Where the records below reach the line containing "4. How does", start transcribing, and end with the line containing "I60S overlaid on", exactly and with nothing else added.

-=-=-=-=-

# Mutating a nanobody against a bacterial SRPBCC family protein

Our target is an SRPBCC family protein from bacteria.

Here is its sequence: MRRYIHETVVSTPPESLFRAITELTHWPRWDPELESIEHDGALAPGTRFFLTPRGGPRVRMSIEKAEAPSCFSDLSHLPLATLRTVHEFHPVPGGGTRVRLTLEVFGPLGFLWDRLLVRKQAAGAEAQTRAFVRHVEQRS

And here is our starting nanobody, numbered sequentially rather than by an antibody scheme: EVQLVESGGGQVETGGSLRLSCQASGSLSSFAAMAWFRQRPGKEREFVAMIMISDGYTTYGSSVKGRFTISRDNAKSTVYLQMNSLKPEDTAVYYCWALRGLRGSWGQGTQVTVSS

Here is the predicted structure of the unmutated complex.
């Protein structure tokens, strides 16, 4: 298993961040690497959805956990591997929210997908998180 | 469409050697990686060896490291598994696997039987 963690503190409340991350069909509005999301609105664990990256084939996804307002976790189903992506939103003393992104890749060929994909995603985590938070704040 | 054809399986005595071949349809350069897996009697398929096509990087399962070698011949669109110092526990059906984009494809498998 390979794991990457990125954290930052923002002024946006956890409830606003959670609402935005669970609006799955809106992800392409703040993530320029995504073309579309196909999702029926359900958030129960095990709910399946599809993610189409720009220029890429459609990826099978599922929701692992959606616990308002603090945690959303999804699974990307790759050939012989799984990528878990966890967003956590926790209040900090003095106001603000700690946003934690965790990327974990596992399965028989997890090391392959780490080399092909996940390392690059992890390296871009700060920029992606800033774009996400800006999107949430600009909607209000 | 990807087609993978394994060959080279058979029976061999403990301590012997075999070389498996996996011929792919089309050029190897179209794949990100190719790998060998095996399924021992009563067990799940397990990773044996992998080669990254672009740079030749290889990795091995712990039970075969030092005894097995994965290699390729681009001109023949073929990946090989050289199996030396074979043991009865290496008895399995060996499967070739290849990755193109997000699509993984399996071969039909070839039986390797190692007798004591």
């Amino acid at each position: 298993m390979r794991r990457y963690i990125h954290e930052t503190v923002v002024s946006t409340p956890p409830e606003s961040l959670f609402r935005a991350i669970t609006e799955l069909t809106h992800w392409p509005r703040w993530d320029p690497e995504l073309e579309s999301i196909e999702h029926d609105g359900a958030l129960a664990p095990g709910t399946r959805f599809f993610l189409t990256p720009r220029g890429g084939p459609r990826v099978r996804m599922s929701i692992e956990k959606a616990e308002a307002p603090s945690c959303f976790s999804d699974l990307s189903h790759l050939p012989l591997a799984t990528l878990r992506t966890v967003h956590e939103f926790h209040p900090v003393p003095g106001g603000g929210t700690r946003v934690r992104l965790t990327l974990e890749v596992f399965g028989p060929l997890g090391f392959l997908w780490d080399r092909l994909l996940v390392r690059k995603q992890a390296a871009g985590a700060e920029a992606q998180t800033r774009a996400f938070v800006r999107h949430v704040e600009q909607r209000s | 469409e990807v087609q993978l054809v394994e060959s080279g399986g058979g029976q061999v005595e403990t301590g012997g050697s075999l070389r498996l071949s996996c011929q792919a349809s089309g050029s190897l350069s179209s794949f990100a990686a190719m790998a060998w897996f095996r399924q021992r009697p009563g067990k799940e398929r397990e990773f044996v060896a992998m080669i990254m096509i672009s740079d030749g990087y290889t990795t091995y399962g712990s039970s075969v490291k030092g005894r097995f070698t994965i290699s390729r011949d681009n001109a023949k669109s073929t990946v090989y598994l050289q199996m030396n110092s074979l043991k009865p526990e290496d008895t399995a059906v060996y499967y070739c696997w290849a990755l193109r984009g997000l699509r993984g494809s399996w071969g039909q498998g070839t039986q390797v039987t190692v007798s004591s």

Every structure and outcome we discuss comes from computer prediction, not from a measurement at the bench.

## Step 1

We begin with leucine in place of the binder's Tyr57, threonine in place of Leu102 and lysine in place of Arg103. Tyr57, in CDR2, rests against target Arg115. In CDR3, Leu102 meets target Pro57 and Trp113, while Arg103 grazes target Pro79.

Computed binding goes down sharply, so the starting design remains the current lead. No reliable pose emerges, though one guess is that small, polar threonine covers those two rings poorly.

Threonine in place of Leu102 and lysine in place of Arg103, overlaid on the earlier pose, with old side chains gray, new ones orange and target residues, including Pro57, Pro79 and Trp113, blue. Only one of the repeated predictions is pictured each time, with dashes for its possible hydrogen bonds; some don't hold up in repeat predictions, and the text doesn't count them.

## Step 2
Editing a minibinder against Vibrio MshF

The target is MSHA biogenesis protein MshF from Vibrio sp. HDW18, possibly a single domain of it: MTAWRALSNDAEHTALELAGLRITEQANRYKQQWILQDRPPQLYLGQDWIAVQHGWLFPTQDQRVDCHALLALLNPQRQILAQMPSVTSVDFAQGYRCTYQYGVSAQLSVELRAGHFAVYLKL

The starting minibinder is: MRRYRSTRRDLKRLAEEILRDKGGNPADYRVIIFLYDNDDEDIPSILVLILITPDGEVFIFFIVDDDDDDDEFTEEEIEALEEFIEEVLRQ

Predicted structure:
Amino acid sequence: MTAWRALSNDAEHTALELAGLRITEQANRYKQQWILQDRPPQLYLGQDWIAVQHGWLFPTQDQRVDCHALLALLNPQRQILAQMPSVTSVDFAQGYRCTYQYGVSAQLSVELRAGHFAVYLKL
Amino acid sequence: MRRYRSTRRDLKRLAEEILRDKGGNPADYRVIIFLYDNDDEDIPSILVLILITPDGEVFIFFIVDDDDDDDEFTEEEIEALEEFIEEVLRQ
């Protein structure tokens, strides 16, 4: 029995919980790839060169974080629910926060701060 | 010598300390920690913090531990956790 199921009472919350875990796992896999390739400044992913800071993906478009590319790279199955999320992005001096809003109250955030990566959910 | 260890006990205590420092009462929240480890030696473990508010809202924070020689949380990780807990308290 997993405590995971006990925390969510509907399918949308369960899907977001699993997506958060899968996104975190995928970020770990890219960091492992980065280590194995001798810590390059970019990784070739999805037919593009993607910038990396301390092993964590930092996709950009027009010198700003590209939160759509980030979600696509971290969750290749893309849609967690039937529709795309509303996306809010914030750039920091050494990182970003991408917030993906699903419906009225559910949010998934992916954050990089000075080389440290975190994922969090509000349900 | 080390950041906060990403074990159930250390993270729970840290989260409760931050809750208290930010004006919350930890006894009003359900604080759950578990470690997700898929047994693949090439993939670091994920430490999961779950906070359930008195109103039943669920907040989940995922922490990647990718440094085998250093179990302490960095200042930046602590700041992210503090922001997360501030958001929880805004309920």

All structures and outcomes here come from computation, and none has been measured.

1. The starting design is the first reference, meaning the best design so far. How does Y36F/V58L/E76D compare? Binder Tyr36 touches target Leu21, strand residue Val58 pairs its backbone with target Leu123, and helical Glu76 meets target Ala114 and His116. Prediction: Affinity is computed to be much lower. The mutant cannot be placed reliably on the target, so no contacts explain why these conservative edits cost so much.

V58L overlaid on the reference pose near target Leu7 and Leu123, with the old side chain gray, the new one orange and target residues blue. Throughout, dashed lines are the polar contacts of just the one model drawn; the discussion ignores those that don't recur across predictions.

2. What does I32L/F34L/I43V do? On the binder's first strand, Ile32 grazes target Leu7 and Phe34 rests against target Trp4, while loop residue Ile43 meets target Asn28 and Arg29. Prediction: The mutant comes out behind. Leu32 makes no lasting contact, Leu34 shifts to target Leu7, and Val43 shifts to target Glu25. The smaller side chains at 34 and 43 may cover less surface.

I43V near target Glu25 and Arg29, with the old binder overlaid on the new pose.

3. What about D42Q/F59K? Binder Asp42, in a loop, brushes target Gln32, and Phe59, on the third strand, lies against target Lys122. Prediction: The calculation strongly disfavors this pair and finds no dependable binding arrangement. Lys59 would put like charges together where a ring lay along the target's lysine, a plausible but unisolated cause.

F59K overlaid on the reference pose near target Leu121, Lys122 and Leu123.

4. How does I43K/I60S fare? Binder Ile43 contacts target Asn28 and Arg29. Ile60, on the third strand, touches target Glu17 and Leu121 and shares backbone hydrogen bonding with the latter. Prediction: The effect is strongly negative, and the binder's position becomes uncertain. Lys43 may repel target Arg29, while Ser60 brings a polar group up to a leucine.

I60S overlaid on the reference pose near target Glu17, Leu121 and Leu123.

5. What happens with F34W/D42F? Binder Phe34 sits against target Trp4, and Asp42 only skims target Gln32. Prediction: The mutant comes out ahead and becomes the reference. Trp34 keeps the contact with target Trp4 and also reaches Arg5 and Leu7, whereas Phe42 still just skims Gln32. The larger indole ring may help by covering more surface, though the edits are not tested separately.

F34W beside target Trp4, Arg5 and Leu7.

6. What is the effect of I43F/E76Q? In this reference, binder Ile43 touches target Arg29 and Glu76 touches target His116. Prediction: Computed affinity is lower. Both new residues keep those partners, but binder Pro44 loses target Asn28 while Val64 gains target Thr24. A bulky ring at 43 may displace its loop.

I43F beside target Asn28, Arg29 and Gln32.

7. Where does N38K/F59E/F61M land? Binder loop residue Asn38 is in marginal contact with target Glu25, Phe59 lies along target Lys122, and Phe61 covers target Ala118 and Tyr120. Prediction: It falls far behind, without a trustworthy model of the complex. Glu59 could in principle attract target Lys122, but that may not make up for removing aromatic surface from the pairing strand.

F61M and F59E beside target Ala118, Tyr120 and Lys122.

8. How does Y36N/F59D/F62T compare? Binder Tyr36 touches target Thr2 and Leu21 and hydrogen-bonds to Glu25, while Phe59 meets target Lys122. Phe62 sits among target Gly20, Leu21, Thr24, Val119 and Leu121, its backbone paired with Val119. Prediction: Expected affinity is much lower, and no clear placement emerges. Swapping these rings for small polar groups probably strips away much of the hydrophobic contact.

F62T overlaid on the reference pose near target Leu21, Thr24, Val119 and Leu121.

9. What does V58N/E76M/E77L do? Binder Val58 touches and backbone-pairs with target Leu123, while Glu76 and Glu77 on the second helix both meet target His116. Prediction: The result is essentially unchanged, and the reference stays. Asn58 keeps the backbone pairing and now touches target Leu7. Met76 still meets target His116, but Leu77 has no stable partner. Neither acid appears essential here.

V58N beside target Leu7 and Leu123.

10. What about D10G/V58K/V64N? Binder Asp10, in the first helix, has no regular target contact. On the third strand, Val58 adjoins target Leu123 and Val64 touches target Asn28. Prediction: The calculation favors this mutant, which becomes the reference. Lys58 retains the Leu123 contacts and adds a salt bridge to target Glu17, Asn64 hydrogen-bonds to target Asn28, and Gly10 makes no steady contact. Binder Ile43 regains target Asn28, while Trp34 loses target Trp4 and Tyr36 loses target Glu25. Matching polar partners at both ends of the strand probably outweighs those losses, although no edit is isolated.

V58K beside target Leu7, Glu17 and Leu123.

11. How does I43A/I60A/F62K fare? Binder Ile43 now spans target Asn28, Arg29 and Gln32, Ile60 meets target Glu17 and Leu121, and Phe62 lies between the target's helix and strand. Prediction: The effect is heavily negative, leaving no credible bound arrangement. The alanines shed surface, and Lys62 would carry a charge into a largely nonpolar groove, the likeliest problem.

-=-=-=-=-

▸ **Answer section**:
4. How does I43K/I60S fare? Binder Ile43 contacts target Asn28 and Arg29. Ile60, on the third strand, touches target Glu17 and Leu121 and shares backbone hydrogen bonding with the latter. Prediction: The effect is strongly negative, and the binder's position becomes uncertain. Lys43 may repel target Arg29, while Ser60 brings a polar group up to a leucine.

I60S overlaid on the reference pose near target Glu17, Leu121 and Leu123.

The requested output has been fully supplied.